> **Dataset extract**
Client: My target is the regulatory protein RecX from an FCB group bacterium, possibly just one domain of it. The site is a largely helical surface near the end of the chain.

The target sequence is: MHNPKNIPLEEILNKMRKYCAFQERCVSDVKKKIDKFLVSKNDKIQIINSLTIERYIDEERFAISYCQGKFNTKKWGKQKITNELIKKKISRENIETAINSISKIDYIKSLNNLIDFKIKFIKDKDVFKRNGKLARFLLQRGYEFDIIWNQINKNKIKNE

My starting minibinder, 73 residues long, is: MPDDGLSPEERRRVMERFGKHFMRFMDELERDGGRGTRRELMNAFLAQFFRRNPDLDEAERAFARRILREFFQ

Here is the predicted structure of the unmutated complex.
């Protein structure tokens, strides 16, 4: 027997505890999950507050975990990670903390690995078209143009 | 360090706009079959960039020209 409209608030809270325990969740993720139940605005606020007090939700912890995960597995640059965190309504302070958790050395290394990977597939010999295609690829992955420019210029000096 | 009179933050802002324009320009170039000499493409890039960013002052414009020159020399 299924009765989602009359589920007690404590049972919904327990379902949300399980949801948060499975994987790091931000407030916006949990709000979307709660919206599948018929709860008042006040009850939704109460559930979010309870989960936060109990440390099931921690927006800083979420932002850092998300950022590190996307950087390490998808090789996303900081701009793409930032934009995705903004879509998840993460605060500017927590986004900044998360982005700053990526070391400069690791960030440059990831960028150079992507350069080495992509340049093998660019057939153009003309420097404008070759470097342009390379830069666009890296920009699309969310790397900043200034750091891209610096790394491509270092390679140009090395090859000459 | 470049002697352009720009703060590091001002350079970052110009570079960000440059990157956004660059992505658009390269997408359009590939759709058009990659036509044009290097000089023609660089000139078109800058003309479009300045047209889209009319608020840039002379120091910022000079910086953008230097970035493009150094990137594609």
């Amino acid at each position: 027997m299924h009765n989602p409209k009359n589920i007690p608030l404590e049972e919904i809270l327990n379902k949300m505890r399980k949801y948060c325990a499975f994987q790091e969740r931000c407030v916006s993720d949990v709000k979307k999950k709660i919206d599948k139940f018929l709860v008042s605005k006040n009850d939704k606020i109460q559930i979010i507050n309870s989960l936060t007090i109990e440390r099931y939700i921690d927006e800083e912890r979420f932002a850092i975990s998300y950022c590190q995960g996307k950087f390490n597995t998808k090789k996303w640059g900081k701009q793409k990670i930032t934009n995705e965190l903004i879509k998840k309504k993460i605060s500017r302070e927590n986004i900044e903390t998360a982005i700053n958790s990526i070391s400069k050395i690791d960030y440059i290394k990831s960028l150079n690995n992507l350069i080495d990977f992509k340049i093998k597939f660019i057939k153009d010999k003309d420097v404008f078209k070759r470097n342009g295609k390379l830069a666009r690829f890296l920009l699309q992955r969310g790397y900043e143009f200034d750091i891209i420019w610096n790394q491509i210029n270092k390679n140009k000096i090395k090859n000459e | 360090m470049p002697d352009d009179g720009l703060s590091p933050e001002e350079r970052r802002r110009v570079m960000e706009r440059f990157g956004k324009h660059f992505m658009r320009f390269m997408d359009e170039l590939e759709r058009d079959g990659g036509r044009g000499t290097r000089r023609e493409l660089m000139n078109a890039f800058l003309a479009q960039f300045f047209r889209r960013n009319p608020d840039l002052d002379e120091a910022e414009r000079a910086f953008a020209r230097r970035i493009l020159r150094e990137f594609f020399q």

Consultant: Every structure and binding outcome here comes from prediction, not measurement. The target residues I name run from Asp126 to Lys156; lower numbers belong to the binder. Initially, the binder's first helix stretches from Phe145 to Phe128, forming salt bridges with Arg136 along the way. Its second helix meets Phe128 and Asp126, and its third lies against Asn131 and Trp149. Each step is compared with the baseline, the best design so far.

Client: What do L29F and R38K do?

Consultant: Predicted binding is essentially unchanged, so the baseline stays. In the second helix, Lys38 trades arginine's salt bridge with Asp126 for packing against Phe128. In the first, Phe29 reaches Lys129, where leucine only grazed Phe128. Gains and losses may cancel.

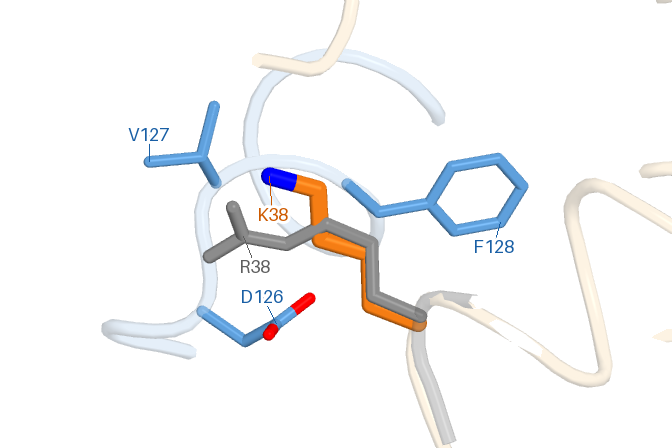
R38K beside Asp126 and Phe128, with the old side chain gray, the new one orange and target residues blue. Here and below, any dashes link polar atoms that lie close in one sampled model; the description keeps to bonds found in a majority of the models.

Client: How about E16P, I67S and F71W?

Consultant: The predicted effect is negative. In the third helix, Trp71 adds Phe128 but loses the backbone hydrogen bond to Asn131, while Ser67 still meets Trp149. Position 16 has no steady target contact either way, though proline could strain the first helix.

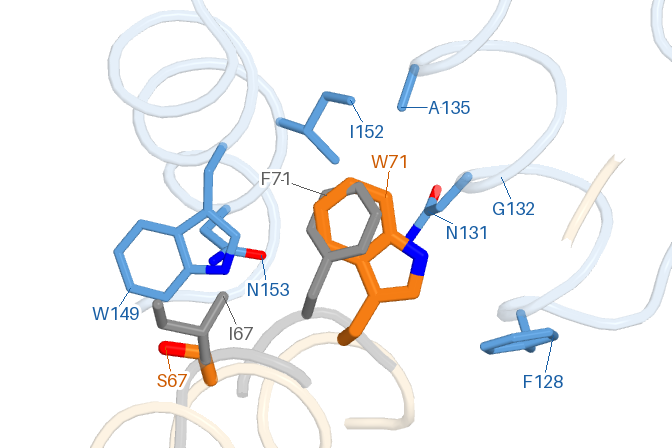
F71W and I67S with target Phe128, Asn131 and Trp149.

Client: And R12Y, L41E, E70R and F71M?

> **Assigned task**
The lines that contain the word "chain" are wanted; copy each of them from the records.

> **Worked solution**
Client: My target is the regulatory protein RecX from an FCB group bacterium, possibly just one domain of it. The site is a largely helical surface near the end of the chain.
R38K beside Asp126 and Phe128, with the old side chain gray, the new one orange and target residues blue. Here and below, any dashes link polar atoms that lie close in one sampled model; the description keeps to bonds found in a majority of the models.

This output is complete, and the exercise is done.